BEGIN PROVIDED RECORDS

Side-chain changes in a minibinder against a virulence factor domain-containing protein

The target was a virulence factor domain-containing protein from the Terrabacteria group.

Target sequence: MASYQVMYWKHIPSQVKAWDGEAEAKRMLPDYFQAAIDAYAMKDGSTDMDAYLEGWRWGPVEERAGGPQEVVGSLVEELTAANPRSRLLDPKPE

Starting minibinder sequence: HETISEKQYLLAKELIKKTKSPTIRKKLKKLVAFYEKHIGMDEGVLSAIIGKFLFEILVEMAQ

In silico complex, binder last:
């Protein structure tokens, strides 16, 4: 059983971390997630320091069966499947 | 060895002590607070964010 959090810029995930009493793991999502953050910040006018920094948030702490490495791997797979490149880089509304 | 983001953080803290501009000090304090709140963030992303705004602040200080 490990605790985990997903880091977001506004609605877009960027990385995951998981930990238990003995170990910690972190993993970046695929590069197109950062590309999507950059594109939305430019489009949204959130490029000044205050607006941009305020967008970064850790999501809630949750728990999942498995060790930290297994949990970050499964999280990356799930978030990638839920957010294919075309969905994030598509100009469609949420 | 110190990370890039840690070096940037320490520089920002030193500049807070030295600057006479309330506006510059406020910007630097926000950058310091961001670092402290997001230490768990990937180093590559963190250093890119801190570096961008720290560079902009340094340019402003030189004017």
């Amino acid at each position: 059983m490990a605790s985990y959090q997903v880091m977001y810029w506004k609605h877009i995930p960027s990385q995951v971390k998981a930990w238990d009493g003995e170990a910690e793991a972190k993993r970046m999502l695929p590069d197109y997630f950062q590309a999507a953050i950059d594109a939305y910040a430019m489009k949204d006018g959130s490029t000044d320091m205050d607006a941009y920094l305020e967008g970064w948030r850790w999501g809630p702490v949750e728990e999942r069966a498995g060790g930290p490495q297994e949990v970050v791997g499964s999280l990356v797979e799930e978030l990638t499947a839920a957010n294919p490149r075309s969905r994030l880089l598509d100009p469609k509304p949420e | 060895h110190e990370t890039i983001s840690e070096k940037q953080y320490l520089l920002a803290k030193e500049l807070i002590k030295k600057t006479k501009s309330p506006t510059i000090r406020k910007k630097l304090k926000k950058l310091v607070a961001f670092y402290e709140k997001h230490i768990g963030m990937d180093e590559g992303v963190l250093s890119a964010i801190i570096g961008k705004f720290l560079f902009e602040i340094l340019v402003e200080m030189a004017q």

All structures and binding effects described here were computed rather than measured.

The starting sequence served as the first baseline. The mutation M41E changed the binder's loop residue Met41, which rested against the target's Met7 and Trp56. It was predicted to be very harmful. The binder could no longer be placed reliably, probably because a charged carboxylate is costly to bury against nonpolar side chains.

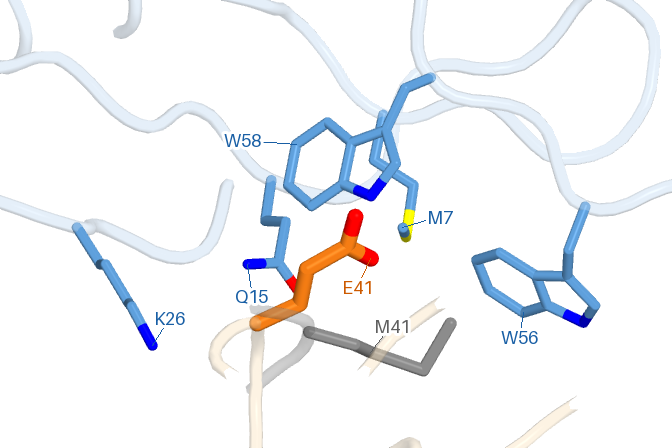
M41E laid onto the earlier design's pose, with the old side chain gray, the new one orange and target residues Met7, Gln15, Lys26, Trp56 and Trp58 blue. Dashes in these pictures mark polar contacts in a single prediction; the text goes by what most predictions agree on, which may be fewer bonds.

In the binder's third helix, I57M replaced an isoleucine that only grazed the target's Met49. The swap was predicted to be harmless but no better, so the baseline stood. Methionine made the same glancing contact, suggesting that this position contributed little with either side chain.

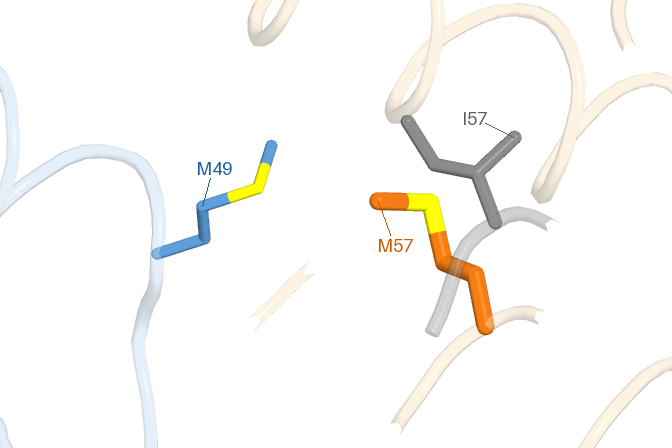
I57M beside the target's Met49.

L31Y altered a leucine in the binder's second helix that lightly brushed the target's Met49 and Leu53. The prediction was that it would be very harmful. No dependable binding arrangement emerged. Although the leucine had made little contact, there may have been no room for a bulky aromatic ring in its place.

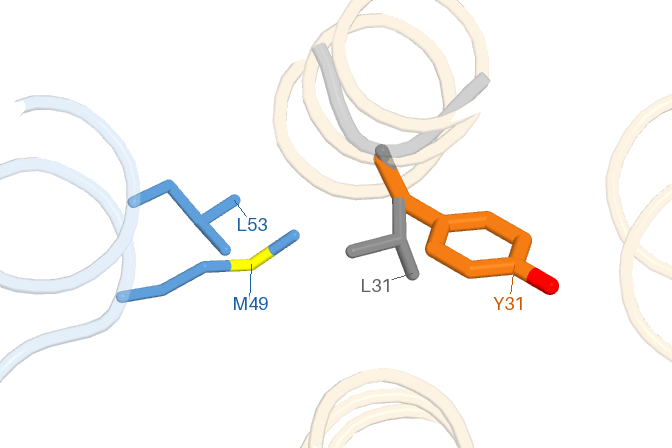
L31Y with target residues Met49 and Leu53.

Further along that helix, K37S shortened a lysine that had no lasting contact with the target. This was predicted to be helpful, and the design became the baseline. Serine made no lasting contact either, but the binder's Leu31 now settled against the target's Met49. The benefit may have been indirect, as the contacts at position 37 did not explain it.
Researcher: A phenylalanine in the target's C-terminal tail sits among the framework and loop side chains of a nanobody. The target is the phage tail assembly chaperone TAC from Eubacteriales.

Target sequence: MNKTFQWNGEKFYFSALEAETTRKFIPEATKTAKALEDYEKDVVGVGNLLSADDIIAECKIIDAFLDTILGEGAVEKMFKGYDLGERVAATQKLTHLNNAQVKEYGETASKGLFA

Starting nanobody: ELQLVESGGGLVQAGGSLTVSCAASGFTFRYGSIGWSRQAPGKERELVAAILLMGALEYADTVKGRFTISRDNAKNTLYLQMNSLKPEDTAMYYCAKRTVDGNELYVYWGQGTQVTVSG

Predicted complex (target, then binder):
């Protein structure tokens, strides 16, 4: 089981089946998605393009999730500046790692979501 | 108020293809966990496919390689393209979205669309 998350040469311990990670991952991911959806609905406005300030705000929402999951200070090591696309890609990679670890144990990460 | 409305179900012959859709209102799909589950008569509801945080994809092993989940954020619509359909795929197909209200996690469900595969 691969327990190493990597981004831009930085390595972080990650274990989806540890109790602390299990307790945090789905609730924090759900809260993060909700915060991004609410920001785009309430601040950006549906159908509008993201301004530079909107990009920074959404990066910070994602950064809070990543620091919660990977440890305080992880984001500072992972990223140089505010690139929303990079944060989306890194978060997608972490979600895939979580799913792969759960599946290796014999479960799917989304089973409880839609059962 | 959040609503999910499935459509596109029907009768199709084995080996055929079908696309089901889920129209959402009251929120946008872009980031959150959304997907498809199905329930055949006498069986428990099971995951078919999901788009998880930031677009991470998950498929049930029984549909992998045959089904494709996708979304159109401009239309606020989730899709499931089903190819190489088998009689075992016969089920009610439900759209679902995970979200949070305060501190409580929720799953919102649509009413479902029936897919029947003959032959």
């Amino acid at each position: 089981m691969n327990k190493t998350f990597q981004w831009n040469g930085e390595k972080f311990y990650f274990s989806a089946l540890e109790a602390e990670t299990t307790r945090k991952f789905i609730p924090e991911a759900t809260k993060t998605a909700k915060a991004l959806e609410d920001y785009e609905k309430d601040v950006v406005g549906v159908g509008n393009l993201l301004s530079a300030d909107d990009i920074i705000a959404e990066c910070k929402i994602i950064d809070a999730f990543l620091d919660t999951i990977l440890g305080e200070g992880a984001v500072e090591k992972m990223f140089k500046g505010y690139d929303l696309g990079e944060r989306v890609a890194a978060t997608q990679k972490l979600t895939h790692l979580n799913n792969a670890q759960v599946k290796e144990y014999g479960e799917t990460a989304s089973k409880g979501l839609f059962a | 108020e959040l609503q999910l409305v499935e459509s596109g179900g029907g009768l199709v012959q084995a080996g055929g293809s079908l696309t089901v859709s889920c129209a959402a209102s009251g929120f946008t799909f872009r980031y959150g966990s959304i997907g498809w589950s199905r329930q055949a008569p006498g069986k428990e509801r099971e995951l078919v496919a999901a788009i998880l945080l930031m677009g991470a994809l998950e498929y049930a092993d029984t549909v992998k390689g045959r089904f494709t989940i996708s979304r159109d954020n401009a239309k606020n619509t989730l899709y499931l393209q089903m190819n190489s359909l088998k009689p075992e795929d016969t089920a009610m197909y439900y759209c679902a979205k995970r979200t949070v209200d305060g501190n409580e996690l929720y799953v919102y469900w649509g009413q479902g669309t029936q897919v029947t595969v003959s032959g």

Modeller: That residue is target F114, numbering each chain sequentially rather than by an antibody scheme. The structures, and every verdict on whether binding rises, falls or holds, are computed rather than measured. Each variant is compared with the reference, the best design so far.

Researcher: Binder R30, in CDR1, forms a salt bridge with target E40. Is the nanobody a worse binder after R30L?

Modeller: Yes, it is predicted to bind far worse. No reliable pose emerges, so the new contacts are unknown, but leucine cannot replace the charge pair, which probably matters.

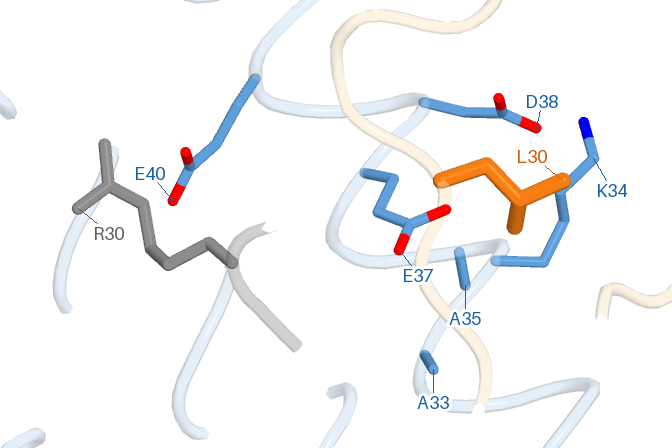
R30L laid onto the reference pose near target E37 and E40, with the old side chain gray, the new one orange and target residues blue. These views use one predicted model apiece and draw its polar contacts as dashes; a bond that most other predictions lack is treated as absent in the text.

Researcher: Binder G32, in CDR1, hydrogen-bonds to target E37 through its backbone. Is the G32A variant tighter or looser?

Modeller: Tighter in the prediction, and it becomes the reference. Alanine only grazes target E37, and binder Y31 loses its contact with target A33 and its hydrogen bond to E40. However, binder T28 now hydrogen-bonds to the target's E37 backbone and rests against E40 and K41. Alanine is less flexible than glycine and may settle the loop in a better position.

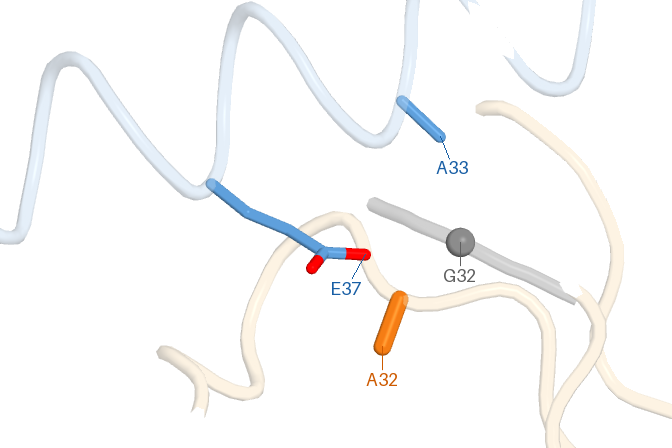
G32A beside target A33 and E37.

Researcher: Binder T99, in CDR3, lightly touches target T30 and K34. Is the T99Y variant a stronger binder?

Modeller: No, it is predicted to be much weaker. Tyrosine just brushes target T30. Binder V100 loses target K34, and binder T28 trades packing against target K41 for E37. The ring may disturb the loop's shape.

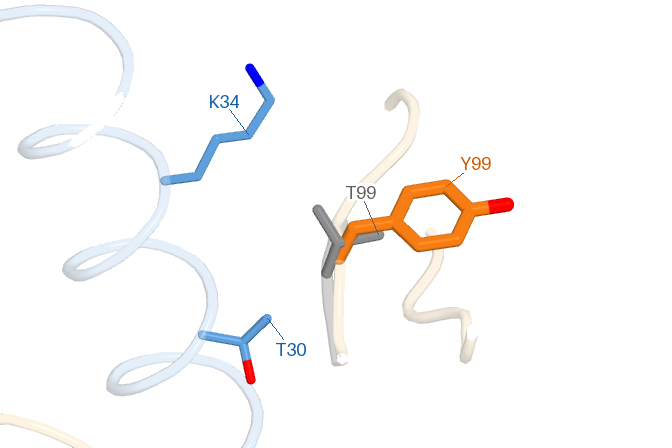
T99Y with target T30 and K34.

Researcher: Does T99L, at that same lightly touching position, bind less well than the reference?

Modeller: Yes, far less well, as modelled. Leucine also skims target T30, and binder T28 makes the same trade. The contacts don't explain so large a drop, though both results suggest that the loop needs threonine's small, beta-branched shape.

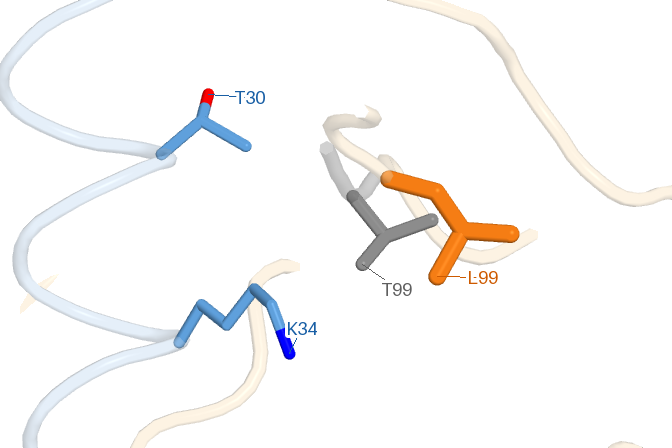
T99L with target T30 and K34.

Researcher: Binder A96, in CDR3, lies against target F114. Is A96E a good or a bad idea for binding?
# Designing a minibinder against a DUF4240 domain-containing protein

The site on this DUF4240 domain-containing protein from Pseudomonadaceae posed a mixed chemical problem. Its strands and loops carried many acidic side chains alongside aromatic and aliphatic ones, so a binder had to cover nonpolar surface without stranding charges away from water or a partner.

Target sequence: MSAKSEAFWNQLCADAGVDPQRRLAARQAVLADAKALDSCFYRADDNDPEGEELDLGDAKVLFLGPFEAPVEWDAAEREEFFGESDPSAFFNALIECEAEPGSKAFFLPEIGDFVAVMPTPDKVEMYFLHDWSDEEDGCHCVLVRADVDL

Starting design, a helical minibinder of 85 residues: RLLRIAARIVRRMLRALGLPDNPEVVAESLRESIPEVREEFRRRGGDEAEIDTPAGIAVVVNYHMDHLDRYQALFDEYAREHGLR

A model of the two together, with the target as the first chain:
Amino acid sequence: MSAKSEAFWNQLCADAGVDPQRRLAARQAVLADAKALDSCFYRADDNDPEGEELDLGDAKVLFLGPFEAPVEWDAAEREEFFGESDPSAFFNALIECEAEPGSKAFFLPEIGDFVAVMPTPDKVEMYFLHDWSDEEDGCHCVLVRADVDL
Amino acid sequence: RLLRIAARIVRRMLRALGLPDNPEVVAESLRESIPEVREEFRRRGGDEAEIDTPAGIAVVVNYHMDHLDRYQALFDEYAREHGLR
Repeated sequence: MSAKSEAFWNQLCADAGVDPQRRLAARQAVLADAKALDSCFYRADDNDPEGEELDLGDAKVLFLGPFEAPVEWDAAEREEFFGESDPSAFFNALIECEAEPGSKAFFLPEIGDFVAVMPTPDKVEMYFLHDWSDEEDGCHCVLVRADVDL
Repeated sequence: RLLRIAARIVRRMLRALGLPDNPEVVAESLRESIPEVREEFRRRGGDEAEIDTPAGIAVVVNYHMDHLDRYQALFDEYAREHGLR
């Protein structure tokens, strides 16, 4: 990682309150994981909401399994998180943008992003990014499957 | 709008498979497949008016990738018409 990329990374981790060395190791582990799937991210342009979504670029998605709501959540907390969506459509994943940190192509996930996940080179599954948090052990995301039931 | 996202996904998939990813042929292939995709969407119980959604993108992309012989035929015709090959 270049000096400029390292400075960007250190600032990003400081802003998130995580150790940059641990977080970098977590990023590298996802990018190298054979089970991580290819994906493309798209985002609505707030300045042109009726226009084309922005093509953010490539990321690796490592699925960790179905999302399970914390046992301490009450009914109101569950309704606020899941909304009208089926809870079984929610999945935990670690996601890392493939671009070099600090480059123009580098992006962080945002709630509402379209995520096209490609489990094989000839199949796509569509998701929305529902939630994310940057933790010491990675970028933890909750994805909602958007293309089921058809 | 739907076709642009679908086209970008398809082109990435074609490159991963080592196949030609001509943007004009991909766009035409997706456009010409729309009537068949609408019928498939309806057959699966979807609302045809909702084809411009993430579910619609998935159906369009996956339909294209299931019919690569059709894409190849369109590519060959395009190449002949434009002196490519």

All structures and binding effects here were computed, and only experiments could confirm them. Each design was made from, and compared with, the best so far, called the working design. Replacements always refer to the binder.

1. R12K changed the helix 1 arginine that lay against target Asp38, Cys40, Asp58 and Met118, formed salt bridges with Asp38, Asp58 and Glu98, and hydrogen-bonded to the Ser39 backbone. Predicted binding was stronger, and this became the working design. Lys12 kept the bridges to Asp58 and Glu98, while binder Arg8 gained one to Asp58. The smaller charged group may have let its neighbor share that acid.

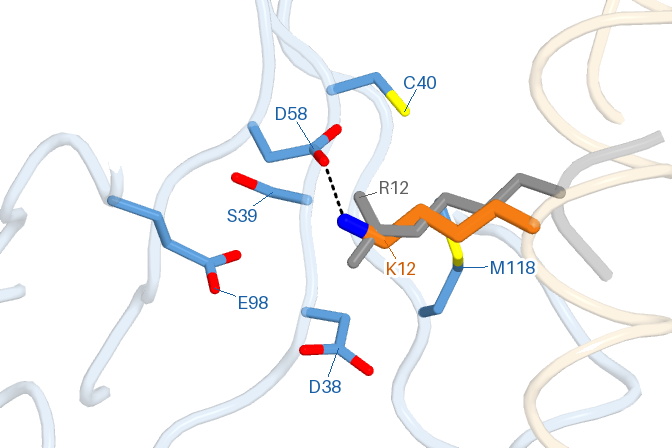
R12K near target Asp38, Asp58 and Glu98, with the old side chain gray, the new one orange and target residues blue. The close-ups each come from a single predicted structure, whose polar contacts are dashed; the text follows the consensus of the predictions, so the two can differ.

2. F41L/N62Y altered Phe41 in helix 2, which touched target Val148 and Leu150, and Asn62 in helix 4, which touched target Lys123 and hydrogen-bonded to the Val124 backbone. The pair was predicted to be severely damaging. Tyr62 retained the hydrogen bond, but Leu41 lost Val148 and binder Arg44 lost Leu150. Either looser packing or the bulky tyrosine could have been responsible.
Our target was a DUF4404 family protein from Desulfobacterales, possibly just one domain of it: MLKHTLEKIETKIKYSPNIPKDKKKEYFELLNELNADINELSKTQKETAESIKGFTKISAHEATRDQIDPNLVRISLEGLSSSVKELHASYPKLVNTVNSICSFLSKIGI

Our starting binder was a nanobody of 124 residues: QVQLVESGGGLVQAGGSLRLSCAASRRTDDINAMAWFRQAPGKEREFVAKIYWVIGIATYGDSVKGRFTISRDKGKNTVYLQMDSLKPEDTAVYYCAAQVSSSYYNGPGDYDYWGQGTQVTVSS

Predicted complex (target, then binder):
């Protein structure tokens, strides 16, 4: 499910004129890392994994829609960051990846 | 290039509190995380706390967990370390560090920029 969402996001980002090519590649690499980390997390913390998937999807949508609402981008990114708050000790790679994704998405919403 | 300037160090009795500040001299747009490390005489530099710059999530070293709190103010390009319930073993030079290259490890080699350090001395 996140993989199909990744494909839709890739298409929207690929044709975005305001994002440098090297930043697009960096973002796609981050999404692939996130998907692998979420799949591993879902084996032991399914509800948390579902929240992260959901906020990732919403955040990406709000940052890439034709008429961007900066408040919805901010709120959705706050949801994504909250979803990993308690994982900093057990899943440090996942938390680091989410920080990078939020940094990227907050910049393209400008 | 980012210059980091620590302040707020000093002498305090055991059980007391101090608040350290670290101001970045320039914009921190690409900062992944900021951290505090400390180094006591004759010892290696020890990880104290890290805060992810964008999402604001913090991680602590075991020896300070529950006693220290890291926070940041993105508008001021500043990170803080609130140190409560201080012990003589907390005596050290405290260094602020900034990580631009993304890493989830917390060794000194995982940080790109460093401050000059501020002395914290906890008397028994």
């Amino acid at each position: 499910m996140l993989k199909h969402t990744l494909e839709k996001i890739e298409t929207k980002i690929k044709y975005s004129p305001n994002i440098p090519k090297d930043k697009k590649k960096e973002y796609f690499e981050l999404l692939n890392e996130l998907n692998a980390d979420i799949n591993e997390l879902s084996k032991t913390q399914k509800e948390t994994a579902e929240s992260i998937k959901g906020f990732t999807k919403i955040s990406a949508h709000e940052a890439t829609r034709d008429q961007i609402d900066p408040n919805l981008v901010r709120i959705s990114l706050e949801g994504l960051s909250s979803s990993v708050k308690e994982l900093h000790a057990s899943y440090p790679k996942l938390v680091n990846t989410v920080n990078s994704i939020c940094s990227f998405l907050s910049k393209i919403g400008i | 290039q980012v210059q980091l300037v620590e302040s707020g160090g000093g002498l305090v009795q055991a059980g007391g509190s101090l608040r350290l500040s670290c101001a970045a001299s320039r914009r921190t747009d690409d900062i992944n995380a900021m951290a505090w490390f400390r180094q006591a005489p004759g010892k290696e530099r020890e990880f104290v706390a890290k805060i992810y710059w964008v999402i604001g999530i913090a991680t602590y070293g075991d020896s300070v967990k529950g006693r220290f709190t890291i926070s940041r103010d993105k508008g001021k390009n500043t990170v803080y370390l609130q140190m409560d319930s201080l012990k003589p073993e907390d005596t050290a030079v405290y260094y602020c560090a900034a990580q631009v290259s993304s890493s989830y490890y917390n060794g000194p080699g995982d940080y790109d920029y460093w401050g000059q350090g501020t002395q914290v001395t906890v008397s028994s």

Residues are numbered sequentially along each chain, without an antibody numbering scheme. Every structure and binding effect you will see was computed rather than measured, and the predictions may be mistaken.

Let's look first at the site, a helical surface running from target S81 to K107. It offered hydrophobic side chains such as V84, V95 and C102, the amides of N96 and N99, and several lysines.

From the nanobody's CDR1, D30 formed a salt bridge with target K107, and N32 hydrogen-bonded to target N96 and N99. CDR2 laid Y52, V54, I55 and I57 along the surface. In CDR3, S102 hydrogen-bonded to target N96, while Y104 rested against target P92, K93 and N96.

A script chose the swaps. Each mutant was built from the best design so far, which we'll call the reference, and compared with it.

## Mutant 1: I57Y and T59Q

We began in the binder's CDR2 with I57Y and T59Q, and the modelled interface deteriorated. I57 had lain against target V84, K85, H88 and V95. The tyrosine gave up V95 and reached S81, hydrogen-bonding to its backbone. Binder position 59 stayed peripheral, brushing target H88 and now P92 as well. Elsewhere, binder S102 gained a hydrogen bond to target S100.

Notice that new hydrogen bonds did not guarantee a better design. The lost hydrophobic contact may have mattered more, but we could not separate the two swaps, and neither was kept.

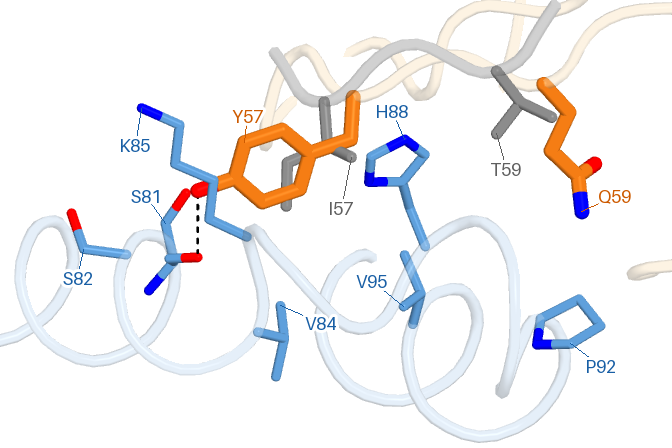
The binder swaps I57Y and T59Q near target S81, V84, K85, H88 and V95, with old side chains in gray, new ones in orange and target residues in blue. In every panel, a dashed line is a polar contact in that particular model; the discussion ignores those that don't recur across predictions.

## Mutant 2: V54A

END PROVIDED RECORDS

• [INSTRUCTIONS TO FOLLOW] From the entries above, list each line with "RLLRIAARIVRRMLRALGLPDNPEVVAESLRESIPEVREEFRRRGGDEAEIDTPAGIAVVVNYHMDHLDRYQALFDEYAREHGLR" in it.

• [ANSWER FOR THE TASK]
Starting design, a helical minibinder of 85 residues: RLLRIAARIVRRMLRALGLPDNPEVVAESLRESIPEVREEFRRRGGDEAEIDTPAGIAVVVNYHMDHLDRYQALFDEYAREHGLR
Amino acid sequence: RLLRIAARIVRRMLRALGLPDNPEVVAESLRESIPEVREEFRRRGGDEAEIDTPAGIAVVVNYHMDHLDRYQALFDEYAREHGLR
Repeated sequence: RLLRIAARIVRRMLRALGLPDNPEVVAESLRESIPEVREEFRRRGGDEAEIDTPAGIAVVVNYHMDHLDRYQALFDEYAREHGLR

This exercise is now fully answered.